_RECORDS TO USE_
━━━━━━━━━━━━━━━━
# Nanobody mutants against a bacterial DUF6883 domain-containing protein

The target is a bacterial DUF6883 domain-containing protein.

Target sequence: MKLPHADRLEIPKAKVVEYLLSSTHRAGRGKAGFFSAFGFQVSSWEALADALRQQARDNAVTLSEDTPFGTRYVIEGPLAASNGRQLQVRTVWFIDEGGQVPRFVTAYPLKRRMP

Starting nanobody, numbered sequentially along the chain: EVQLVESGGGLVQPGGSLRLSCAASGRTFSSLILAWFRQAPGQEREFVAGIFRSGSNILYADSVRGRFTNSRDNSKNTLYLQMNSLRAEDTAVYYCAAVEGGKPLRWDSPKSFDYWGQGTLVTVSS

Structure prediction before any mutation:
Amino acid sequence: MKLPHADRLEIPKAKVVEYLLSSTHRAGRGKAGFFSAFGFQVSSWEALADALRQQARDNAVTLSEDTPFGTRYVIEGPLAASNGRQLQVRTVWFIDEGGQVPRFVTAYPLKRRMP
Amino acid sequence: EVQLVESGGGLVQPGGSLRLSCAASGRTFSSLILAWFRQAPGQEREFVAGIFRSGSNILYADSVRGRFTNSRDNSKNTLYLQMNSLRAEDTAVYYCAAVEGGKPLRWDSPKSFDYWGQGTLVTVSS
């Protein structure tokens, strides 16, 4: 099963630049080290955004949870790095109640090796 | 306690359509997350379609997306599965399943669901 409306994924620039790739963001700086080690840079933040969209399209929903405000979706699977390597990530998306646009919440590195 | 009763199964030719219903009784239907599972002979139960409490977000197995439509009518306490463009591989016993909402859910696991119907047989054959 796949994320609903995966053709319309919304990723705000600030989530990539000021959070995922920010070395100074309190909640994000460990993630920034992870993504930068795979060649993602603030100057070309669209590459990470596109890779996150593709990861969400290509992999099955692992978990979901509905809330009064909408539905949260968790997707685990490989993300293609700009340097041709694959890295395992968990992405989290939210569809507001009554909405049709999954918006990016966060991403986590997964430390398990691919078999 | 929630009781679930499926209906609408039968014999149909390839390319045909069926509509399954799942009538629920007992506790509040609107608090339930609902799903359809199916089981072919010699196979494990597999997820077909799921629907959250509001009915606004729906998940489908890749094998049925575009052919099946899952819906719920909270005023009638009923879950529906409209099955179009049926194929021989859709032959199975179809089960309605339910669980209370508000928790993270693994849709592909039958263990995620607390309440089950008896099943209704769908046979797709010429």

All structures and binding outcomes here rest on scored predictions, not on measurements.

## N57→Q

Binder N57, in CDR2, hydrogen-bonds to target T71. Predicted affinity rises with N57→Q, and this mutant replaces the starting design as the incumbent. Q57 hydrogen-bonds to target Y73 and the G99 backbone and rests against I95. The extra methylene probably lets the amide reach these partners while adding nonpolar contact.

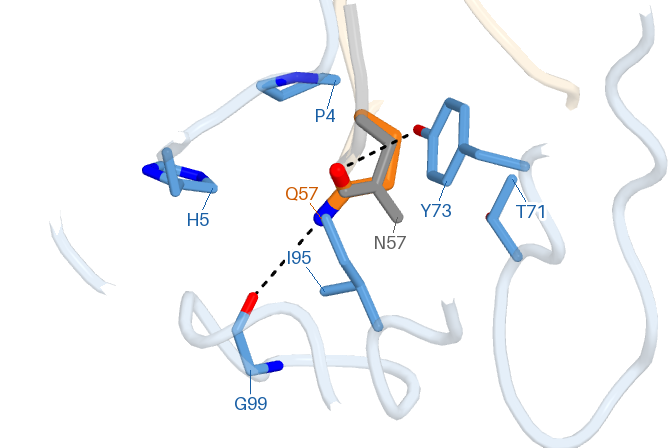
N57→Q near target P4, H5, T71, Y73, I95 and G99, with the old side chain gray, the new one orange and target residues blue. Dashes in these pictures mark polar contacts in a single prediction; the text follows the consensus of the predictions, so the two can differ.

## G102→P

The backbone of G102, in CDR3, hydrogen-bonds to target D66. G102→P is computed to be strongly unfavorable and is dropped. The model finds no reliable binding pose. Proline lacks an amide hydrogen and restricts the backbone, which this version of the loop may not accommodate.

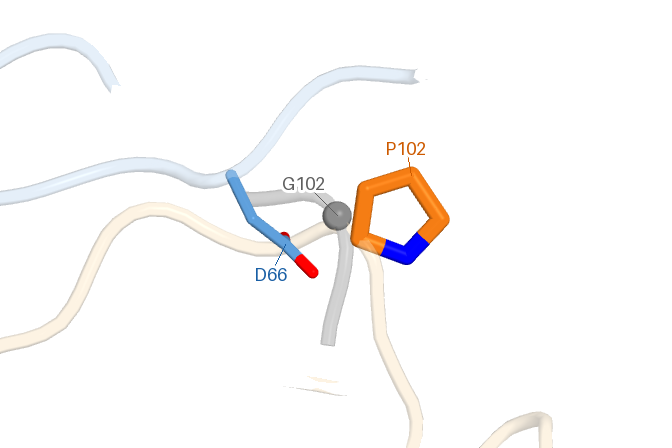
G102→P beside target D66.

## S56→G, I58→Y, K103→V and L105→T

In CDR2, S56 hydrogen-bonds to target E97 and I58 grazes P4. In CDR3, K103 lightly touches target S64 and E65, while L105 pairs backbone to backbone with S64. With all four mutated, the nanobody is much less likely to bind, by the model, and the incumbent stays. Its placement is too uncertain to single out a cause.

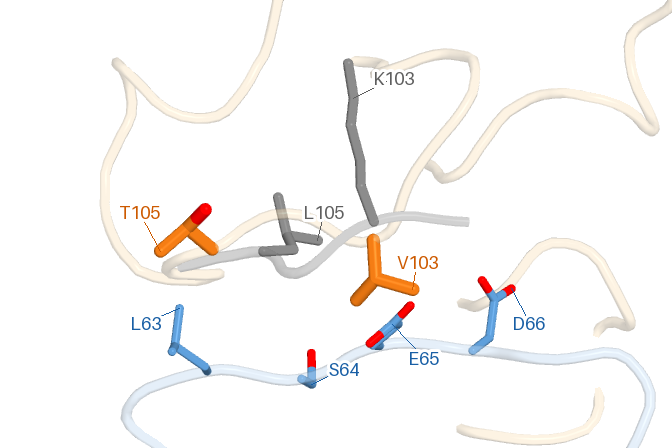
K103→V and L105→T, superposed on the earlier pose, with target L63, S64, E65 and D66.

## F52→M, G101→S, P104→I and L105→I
━━━━━━━━━━━━━━━━
_AIM OF THE TASK_
Having located the line with "## S56→G, I58→Y, K103→V and L105→T", transcribe exactly and only the lines from it to the final line of the material, skipping the pictures.

_EXPECTED ANSWER_
## S56→G, I58→Y, K103→V and L105→T

In CDR2, S56 hydrogen-bonds to target E97 and I58 grazes P4. In CDR3, K103 lightly touches target S64 and E65, while L105 pairs backbone to backbone with S64. With all four mutated, the nanobody is much less likely to bind, by the model, and the incumbent stays. Its placement is too uncertain to single out a cause.

K103→V and L105→T, superposed on the earlier pose, with target L63, S64, E65 and D66.

## F52→M, G101→S, P104→I and L105→I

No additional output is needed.